--- START ---

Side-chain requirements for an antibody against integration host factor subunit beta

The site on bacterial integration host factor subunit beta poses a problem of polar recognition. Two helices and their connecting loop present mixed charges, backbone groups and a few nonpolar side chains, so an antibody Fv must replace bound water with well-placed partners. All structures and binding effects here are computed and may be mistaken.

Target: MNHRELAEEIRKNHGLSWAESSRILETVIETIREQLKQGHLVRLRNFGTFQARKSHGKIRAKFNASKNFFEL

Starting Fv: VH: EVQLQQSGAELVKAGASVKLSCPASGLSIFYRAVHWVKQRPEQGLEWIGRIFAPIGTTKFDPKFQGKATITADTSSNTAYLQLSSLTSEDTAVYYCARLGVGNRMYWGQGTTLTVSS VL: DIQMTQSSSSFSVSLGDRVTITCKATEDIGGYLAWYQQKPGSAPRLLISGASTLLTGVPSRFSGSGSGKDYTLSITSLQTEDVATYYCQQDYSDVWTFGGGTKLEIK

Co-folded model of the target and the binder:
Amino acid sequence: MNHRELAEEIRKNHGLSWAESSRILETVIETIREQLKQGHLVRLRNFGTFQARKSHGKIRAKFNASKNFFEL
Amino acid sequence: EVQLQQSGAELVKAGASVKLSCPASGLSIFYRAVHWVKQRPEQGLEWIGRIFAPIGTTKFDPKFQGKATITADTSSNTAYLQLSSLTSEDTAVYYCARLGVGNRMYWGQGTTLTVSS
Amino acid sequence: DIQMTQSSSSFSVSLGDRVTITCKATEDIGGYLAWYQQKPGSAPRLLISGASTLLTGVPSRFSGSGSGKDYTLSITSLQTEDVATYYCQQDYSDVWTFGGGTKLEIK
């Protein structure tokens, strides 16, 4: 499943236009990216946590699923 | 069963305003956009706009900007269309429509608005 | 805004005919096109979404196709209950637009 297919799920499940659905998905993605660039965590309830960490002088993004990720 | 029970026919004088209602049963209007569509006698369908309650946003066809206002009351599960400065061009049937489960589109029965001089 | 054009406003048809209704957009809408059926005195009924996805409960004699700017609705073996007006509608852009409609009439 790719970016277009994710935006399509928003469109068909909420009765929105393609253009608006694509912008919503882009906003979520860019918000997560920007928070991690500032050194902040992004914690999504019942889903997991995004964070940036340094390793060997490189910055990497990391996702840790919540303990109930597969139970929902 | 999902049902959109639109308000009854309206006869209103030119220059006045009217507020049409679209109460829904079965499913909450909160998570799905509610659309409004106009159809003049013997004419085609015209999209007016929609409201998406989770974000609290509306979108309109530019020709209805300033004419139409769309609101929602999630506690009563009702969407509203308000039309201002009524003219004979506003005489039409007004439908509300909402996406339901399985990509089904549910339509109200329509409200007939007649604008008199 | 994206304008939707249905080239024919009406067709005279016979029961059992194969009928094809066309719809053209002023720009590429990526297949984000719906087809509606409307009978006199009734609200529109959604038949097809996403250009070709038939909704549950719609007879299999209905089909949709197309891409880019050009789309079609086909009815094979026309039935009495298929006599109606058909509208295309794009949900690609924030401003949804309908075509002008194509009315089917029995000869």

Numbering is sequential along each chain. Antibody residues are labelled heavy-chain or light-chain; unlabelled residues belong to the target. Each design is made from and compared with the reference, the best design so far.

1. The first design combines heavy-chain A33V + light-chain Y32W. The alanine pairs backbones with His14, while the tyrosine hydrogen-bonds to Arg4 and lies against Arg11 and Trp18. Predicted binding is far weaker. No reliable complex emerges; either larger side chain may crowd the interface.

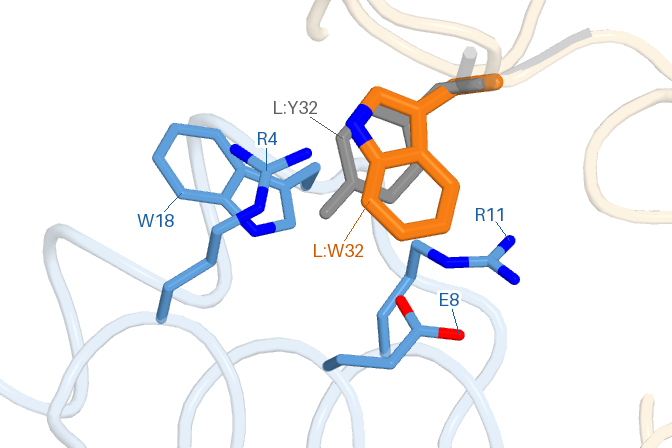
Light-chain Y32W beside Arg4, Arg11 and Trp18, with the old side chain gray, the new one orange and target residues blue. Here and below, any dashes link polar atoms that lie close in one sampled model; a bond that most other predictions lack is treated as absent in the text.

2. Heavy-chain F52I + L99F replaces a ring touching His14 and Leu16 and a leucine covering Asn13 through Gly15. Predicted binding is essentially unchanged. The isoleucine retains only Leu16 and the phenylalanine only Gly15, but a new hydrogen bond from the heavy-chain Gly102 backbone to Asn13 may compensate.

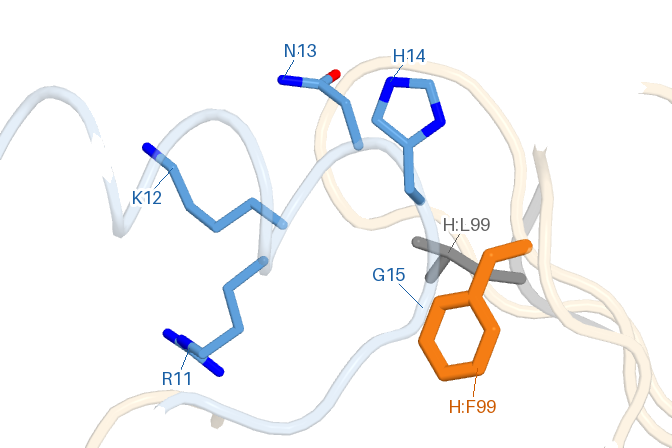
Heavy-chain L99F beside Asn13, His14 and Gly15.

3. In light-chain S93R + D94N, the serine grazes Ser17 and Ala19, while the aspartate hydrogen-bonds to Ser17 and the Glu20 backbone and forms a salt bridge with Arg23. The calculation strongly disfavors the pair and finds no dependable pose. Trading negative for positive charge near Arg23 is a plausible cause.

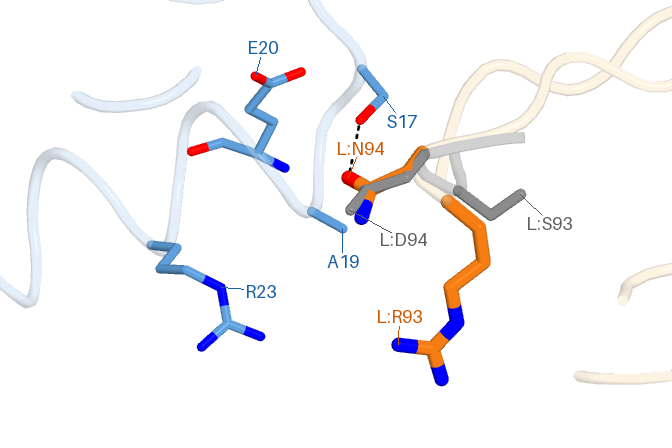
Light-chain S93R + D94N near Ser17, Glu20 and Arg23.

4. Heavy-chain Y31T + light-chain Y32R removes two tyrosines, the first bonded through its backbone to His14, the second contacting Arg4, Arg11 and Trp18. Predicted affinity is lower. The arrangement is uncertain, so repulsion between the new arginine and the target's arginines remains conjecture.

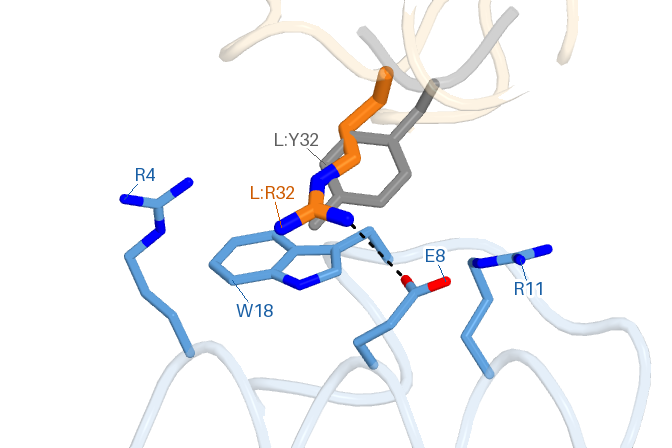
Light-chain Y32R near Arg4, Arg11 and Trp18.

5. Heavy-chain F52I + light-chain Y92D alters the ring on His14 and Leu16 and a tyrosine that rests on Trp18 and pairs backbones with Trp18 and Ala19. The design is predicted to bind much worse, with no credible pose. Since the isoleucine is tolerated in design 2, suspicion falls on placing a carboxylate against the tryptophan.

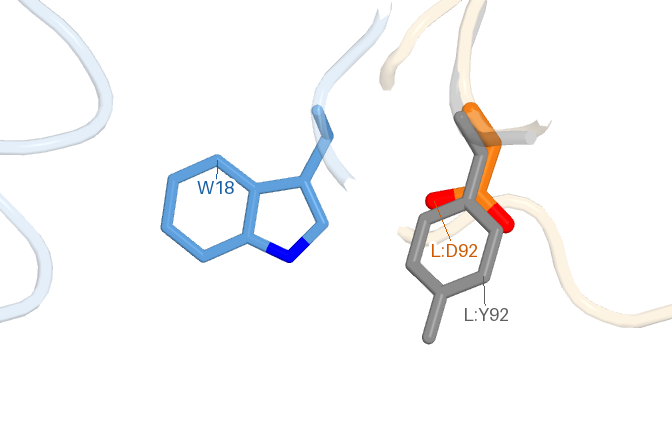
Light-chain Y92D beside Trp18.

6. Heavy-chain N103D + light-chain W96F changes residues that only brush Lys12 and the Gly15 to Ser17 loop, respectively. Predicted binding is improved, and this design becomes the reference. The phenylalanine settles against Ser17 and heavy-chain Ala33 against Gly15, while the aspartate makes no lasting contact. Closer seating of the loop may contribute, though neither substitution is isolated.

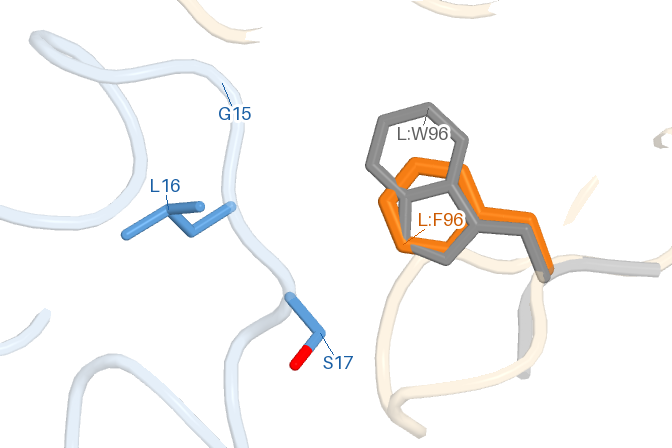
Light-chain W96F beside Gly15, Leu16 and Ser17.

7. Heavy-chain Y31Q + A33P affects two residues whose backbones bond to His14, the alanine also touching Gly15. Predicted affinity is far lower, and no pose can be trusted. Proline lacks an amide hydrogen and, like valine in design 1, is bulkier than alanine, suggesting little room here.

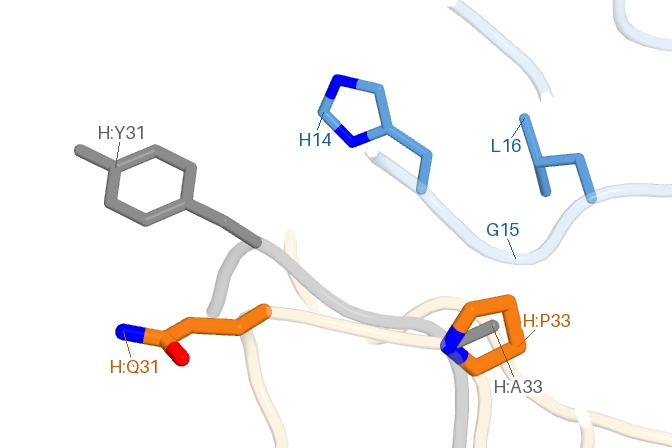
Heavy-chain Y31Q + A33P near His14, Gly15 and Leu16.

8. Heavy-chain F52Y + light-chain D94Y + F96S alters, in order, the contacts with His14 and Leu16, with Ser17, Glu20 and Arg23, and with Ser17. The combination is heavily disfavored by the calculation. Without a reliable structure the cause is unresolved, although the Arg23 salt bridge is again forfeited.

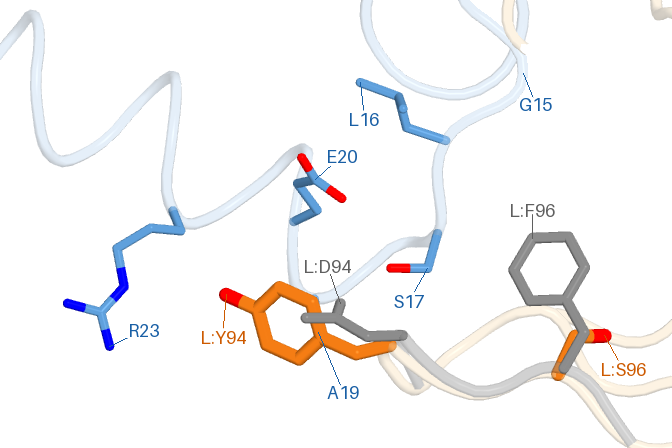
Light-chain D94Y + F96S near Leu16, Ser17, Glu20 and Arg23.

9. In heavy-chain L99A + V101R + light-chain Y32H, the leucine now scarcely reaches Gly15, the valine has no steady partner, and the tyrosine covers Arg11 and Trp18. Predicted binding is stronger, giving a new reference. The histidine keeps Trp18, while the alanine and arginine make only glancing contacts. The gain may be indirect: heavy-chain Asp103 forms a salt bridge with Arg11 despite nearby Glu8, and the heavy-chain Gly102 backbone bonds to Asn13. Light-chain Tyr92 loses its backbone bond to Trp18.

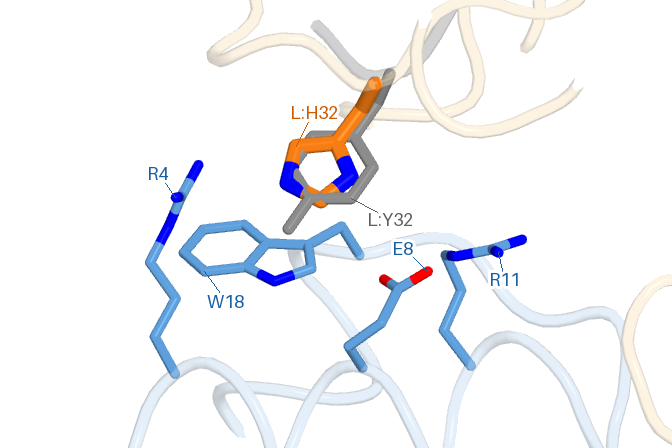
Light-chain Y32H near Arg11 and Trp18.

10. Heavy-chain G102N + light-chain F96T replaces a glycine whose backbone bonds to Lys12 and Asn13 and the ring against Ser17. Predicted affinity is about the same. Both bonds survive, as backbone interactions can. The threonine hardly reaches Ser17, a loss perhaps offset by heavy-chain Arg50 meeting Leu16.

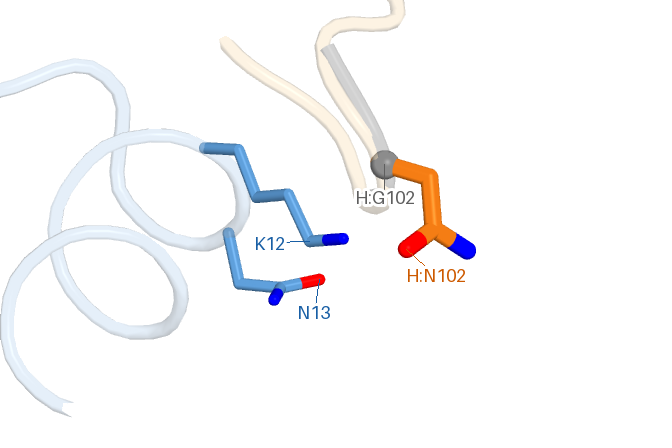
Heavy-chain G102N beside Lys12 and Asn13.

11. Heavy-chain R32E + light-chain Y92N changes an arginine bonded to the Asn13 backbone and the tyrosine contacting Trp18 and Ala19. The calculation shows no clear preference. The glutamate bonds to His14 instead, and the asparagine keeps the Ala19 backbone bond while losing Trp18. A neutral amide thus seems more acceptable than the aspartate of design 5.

--- END ---

**EXERCISE OBJECTIVE:** Please, without any pictures, retype the records exactly as they appear.

**ANSWER SPACE:**
Side-chain requirements for an antibody against integration host factor subunit beta

The site on bacterial integration host factor subunit beta poses a problem of polar recognition. Two helices and their connecting loop present mixed charges, backbone groups and a few nonpolar side chains, so an antibody Fv must replace bound water with well-placed partners. All structures and binding effects here are computed and may be mistaken.

Target: MNHRELAEEIRKNHGLSWAESSRILETVIETIREQLKQGHLVRLRNFGTFQARKSHGKIRAKFNASKNFFEL

Starting Fv: VH: EVQLQQSGAELVKAGASVKLSCPASGLSIFYRAVHWVKQRPEQGLEWIGRIFAPIGTTKFDPKFQGKATITADTSSNTAYLQLSSLTSEDTAVYYCARLGVGNRMYWGQGTTLTVSS VL: DIQMTQSSSSFSVSLGDRVTITCKATEDIGGYLAWYQQKPGSAPRLLISGASTLLTGVPSRFSGSGSGKDYTLSITSLQTEDVATYYCQQDYSDVWTFGGGTKLEIK

Co-folded model of the target and the binder:
Amino acid sequence: MNHRELAEEIRKNHGLSWAESSRILETVIETIREQLKQGHLVRLRNFGTFQARKSHGKIRAKFNASKNFFEL
Amino acid sequence: EVQLQQSGAELVKAGASVKLSCPASGLSIFYRAVHWVKQRPEQGLEWIGRIFAPIGTTKFDPKFQGKATITADTSSNTAYLQLSSLTSEDTAVYYCARLGVGNRMYWGQGTTLTVSS
Amino acid sequence: DIQMTQSSSSFSVSLGDRVTITCKATEDIGGYLAWYQQKPGSAPRLLISGASTLLTGVPSRFSGSGSGKDYTLSITSLQTEDVATYYCQQDYSDVWTFGGGTKLEIK
């Protein structure tokens, strides 16, 4: 499943236009990216946590699923 | 069963305003956009706009900007269309429509608005 | 805004005919096109979404196709209950637009 297919799920499940659905998905993605660039965590309830960490002088993004990720 | 029970026919004088209602049963209007569509006698369908309650946003066809206002009351599960400065061009049937489960589109029965001089 | 054009406003048809209704957009809408059926005195009924996805409960004699700017609705073996007006509608852009409609009439 790719970016277009994710935006399509928003469109068909909420009765929105393609253009608006694509912008919503882009906003979520860019918000997560920007928070991690500032050194902040992004914690999504019942889903997991995004964070940036340094390793060997490189910055990497990391996702840790919540303990109930597969139970929902 | 999902049902959109639109308000009854309206006869209103030119220059006045009217507020049409679209109460829904079965499913909450909160998570799905509610659309409004106009159809003049013997004419085609015209999209007016929609409201998406989770974000609290509306979108309109530019020709209805300033004419139409769309609101929602999630506690009563009702969407509203308000039309201002009524003219004979506003005489039409007004439908509300909402996406339901399985990509089904549910339509109200329509409200007939007649604008008199 | 994206304008939707249905080239024919009406067709005279016979029961059992194969009928094809066309719809053209002023720009590429990526297949984000719906087809509606409307009978006199009734609200529109959604038949097809996403250009070709038939909704549950719609007879299999209905089909949709197309891409880019050009789309079609086909009815094979026309039935009495298929006599109606058909509208295309794009949900690609924030401003949804309908075509002008194509009315089917029995000869």

Numbering is sequential along each chain. Antibody residues are labelled heavy-chain or light-chain; unlabelled residues belong to the target. Each design is made from and compared with the reference, the best design so far.

1. The first design combines heavy-chain A33V + light-chain Y32W. The alanine pairs backbones with His14, while the tyrosine hydrogen-bonds to Arg4 and lies against Arg11 and Trp18. Predicted binding is far weaker. No reliable complex emerges; either larger side chain may crowd the interface.

Light-chain Y32W beside Arg4, Arg11 and Trp18, with the old side chain gray, the new one orange and target residues blue. Here and below, any dashes link polar atoms that lie close in one sampled model; a bond that most other predictions lack is treated as absent in the text.

2. Heavy-chain F52I + L99F replaces a ring touching His14 and Leu16 and a leucine covering Asn13 through Gly15. Predicted binding is essentially unchanged. The isoleucine retains only Leu16 and the phenylalanine only Gly15, but a new hydrogen bond from the heavy-chain Gly102 backbone to Asn13 may compensate.

Heavy-chain L99F beside Asn13, His14 and Gly15.

3. In light-chain S93R + D94N, the serine grazes Ser17 and Ala19, while the aspartate hydrogen-bonds to Ser17 and the Glu20 backbone and forms a salt bridge with Arg23. The calculation strongly disfavors the pair and finds no dependable pose. Trading negative for positive charge near Arg23 is a plausible cause.

Light-chain S93R + D94N near Ser17, Glu20 and Arg23.

4. Heavy-chain Y31T + light-chain Y32R removes two tyrosines, the first bonded through its backbone to His14, the second contacting Arg4, Arg11 and Trp18. Predicted affinity is lower. The arrangement is uncertain, so repulsion between the new arginine and the target's arginines remains conjecture.

Light-chain Y32R near Arg4, Arg11 and Trp18.

5. Heavy-chain F52I + light-chain Y92D alters the ring on His14 and Leu16 and a tyrosine that rests on Trp18 and pairs backbones with Trp18 and Ala19. The design is predicted to bind much worse, with no credible pose. Since the isoleucine is tolerated in design 2, suspicion falls on placing a carboxylate against the tryptophan.

Light-chain Y92D beside Trp18.

6. Heavy-chain N103D + light-chain W96F changes residues that only brush Lys12 and the Gly15 to Ser17 loop, respectively. Predicted binding is improved, and this design becomes the reference. The phenylalanine settles against Ser17 and heavy-chain Ala33 against Gly15, while the aspartate makes no lasting contact. Closer seating of the loop may contribute, though neither substitution is isolated.

Light-chain W96F beside Gly15, Leu16 and Ser17.

7. Heavy-chain Y31Q + A33P affects two residues whose backbones bond to His14, the alanine also touching Gly15. Predicted affinity is far lower, and no pose can be trusted. Proline lacks an amide hydrogen and, like valine in design 1, is bulkier than alanine, suggesting little room here.

Heavy-chain Y31Q + A33P near His14, Gly15 and Leu16.

8. Heavy-chain F52Y + light-chain D94Y + F96S alters, in order, the contacts with His14 and Leu16, with Ser17, Glu20 and Arg23, and with Ser17. The combination is heavily disfavored by the calculation. Without a reliable structure the cause is unresolved, although the Arg23 salt bridge is again forfeited.

Light-chain D94Y + F96S near Leu16, Ser17, Glu20 and Arg23.

9. In heavy-chain L99A + V101R + light-chain Y32H, the leucine now scarcely reaches Gly15, the valine has no steady partner, and the tyrosine covers Arg11 and Trp18. Predicted binding is stronger, giving a new reference. The histidine keeps Trp18, while the alanine and arginine make only glancing contacts. The gain may be indirect: heavy-chain Asp103 forms a salt bridge with Arg11 despite nearby Glu8, and the heavy-chain Gly102 backbone bonds to Asn13. Light-chain Tyr92 loses its backbone bond to Trp18.

Light-chain Y32H near Arg11 and Trp18.

10. Heavy-chain G102N + light-chain F96T replaces a glycine whose backbone bonds to Lys12 and Asn13 and the ring against Ser17. Predicted affinity is about the same. Both bonds survive, as backbone interactions can. The threonine hardly reaches Ser17, a loss perhaps offset by heavy-chain Arg50 meeting Leu16.

Heavy-chain G102N beside Lys12 and Asn13.

11. Heavy-chain R32E + light-chain Y92N changes an arginine bonded to the Asn13 backbone and the tyrosine contacting Trp18 and Ala19. The calculation shows no clear preference. The glutamate bonds to His14 instead, and the asparagine keeps the Ala19 backbone bond while losing Trp18. A neutral amide thus seems more acceptable than the aspartate of design 5.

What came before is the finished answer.